Figure 3.6: Rasterization artifact: as only top-left corners are part of the raster cell, only cells touching the red line below the diagonal line are rasterized

Tessellating the time dimension with left-closed right-open intervals is very common, and it reflects the implicit assumption underlying time series software such as the xts package in R, where time stamps indicate the start of time intervals. Different models can be combined: one could use simple feature polygons to tessellate space and combine this with a regular tessellation of time in order to cover a space time vector data cube. Raster and vector data cubes are discussed in Chapter 6.

As mentioned above, besides square cells the other two shapes that can lead to regular tessellations of \(R^2\) are triangles and hexagons. On the sphere, there are a few more, including cube, octahedron, icosahedron, and dodecahedron. A spatial index that builds on the cube is s2geometry, the H3 library uses the icosahedron and densifies that with (mostly) hexagons. Mosaics that cover the entire Earth are also called discrete global grids.

3.5 Networks

Spatial networks are typically composed of linear (LINESTRING) elements, but possess further topological properties describing the network coherence:

  • start- and end-points of a linestring may be connected to other linestring start or end points, forming a set of nodes and edges
  • edges may be directed, to only allow for connection (flow, transport) in one way

R packages including osmar (Schlesinger and Eugster 2013), stplanr (Lovelace, Ellison, and Morgan 2022), and sfnetworks (van der Meer et al. 2022) provide functionality for constructing network objects, and working with them, including computation of shortest or fastest routes through a network. Package spatstat (Baddeley, Turner, and Rubak 2022; Baddeley, Rubak, and Turner 2015) has infrastructure for analysing point patterns on linear networks (Chapter 11). Chapter 12 of Lovelace, Nowosad, and Muenchow (2019) has a transportation application using networks.

3.6 Exercises

For the following exercises, use R where possible.

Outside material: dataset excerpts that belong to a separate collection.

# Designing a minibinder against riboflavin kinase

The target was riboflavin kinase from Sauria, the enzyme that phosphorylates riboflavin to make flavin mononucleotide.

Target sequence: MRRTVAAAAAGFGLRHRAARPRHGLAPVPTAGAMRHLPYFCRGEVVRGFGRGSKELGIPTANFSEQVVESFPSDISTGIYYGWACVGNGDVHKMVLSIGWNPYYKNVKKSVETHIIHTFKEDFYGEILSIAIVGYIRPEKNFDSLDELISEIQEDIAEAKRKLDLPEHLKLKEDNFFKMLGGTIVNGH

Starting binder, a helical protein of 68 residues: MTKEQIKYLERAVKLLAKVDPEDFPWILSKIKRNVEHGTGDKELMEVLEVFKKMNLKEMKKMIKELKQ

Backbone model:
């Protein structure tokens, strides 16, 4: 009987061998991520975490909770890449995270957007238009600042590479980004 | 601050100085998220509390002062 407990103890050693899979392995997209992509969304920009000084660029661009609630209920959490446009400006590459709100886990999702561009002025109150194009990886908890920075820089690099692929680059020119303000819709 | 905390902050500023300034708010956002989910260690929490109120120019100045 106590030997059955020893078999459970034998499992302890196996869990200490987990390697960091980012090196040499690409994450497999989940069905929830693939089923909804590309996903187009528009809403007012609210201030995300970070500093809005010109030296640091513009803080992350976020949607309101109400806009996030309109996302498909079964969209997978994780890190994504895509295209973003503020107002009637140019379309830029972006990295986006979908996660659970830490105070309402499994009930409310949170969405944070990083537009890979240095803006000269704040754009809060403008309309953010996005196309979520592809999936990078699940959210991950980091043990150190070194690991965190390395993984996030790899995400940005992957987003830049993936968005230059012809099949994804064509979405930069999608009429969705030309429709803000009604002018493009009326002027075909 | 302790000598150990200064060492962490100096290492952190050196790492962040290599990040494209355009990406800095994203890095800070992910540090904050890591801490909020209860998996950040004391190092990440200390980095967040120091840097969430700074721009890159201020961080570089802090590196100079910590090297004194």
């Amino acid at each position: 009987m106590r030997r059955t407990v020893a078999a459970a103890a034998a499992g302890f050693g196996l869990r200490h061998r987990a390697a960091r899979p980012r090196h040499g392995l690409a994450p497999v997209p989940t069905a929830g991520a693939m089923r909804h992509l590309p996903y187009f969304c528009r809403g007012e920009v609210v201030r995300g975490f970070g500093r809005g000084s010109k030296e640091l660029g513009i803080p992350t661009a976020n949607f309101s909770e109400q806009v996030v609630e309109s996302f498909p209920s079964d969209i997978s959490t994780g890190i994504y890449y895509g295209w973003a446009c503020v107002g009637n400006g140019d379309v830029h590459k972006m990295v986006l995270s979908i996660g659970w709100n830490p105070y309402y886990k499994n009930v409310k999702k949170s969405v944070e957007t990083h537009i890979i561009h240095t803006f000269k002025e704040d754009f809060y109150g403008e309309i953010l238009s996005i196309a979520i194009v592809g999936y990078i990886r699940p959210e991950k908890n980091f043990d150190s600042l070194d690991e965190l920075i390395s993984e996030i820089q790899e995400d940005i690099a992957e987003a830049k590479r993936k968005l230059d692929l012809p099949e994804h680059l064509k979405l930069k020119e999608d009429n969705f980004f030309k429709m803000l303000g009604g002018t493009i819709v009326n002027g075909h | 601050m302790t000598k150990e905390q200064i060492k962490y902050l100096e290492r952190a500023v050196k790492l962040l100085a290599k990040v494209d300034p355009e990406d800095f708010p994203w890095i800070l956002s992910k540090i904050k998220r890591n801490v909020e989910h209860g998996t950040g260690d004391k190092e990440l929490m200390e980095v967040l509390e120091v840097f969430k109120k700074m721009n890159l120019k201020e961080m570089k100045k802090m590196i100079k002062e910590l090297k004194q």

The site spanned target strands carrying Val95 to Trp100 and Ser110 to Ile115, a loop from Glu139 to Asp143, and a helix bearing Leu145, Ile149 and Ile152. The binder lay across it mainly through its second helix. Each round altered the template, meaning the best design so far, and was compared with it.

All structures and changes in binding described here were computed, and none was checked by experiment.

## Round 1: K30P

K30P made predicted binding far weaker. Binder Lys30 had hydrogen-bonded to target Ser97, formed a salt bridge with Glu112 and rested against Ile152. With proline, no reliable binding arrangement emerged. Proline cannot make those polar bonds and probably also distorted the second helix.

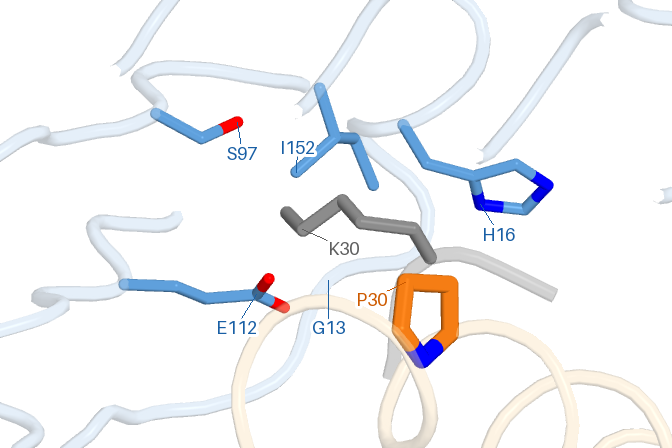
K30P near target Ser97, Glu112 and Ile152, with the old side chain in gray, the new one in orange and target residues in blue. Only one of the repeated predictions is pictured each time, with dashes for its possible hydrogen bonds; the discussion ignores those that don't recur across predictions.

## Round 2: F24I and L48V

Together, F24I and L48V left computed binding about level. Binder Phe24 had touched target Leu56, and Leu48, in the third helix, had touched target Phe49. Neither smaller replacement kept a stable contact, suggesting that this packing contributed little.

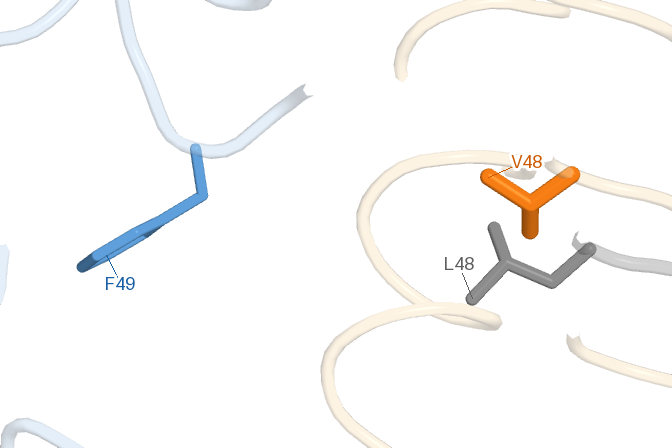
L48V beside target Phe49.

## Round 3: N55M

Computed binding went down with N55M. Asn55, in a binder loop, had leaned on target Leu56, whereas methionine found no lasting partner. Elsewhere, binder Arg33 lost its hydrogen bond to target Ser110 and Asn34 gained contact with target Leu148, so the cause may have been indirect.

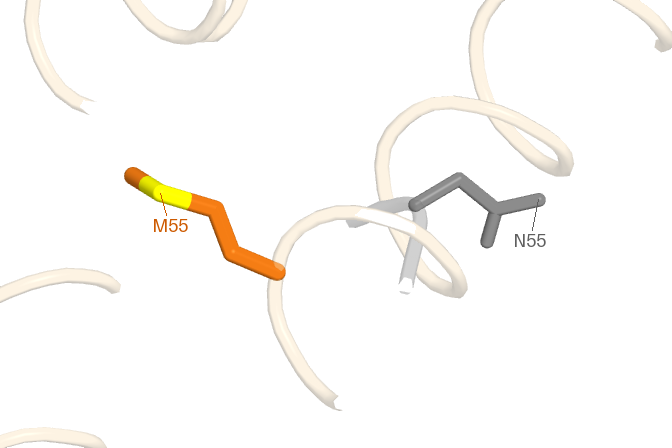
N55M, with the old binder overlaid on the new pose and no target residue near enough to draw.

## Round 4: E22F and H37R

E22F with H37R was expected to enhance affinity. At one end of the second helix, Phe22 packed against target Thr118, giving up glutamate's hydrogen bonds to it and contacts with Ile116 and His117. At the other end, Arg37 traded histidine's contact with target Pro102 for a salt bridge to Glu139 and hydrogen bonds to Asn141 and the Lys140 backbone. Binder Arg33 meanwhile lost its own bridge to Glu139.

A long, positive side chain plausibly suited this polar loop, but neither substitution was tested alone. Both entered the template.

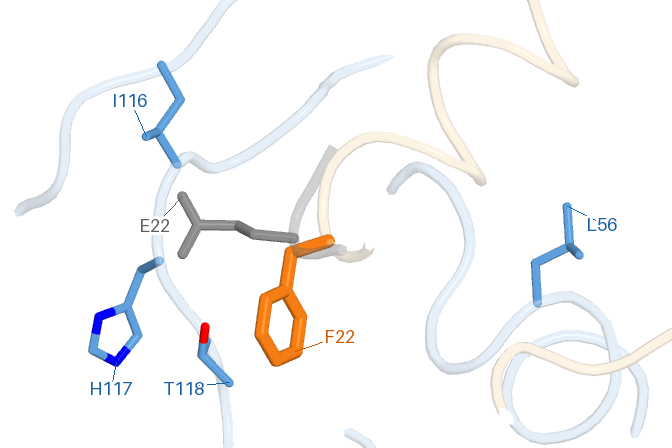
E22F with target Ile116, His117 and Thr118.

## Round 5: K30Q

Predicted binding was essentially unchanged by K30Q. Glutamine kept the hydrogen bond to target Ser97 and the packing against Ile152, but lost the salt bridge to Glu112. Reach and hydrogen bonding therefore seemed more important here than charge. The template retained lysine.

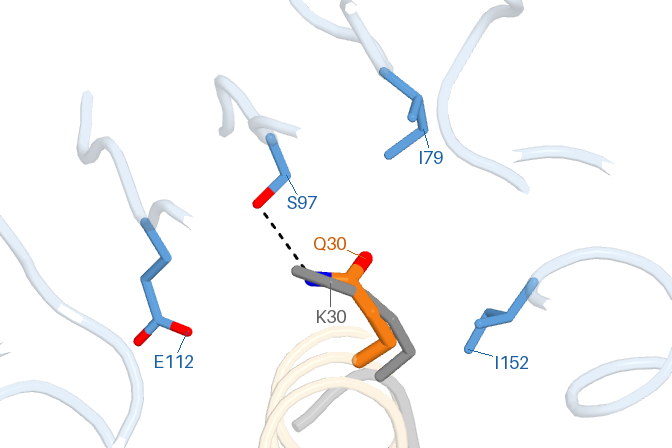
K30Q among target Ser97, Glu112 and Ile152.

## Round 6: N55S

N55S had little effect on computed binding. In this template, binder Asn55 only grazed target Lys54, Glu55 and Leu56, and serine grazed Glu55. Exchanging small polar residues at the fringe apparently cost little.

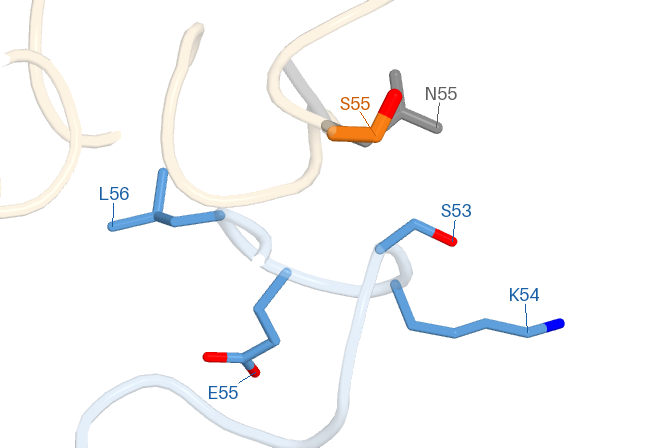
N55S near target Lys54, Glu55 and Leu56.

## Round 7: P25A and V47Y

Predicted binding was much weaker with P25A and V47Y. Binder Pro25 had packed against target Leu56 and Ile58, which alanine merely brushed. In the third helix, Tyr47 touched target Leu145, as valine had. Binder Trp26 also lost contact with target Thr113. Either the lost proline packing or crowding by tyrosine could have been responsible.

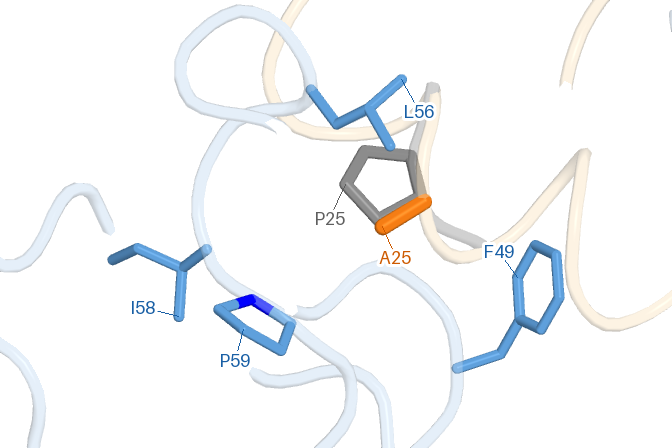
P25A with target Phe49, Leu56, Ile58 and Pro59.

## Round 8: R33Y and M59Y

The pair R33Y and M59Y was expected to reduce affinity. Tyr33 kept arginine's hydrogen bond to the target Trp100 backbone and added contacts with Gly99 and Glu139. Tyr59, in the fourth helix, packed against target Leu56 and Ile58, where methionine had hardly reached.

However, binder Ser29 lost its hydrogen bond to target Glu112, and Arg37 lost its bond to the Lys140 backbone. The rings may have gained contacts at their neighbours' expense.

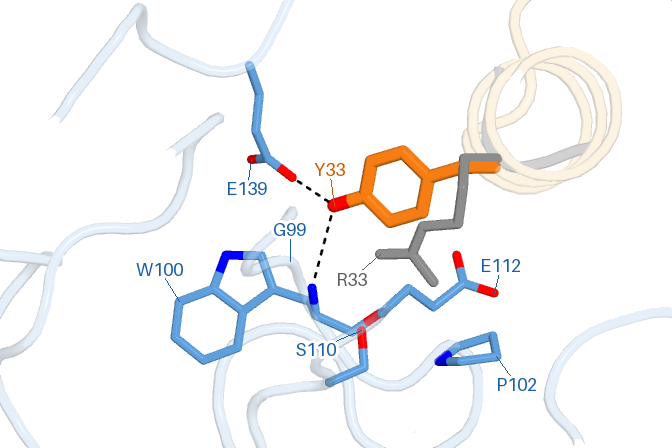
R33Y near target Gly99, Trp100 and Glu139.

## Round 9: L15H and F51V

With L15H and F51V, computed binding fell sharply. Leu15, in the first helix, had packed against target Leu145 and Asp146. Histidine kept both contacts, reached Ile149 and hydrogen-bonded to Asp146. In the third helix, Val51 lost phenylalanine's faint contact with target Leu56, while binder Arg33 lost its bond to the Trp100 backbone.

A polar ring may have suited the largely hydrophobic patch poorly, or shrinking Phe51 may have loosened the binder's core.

  1. Give two examples of geometries in 2-D (flat) space that cannot be represented as simple feature geometries, and create a plot of them.
  2. Recompute the coordinates 10.542, 0.01, 45321.6789 using precision values 1, 1e3, 1e6, and 1e-2.
  3. Describe a practical problem for which an n-ary intersection would be needed.
  4. How can you create a Voronoi diagram (Figure 3.3) that has one closed polygons for every single point?
  5. Give the unary measure dimension for geometries POINT Z (0 1 1), LINESTRING Z (0 0 1,1 1 2), and POLYGON Z ((0 0 0,1 0 0,1 1 0,0 0 0))
  6. Give the DE-9IM relation between LINESTRING(0 0,1 0) and LINESTRING(0.5 0,0.5 1); explain the individual characters.
  7. Can a set of simple feature polygons form a coverage? If so, under which constraints?
  8. For the nc counties in the dataset that comes with R package sf, find the points touched by four counties.
  9. How would Figure 3.6 look like if \(\delta\) for the \(y\)-coordinate was positive?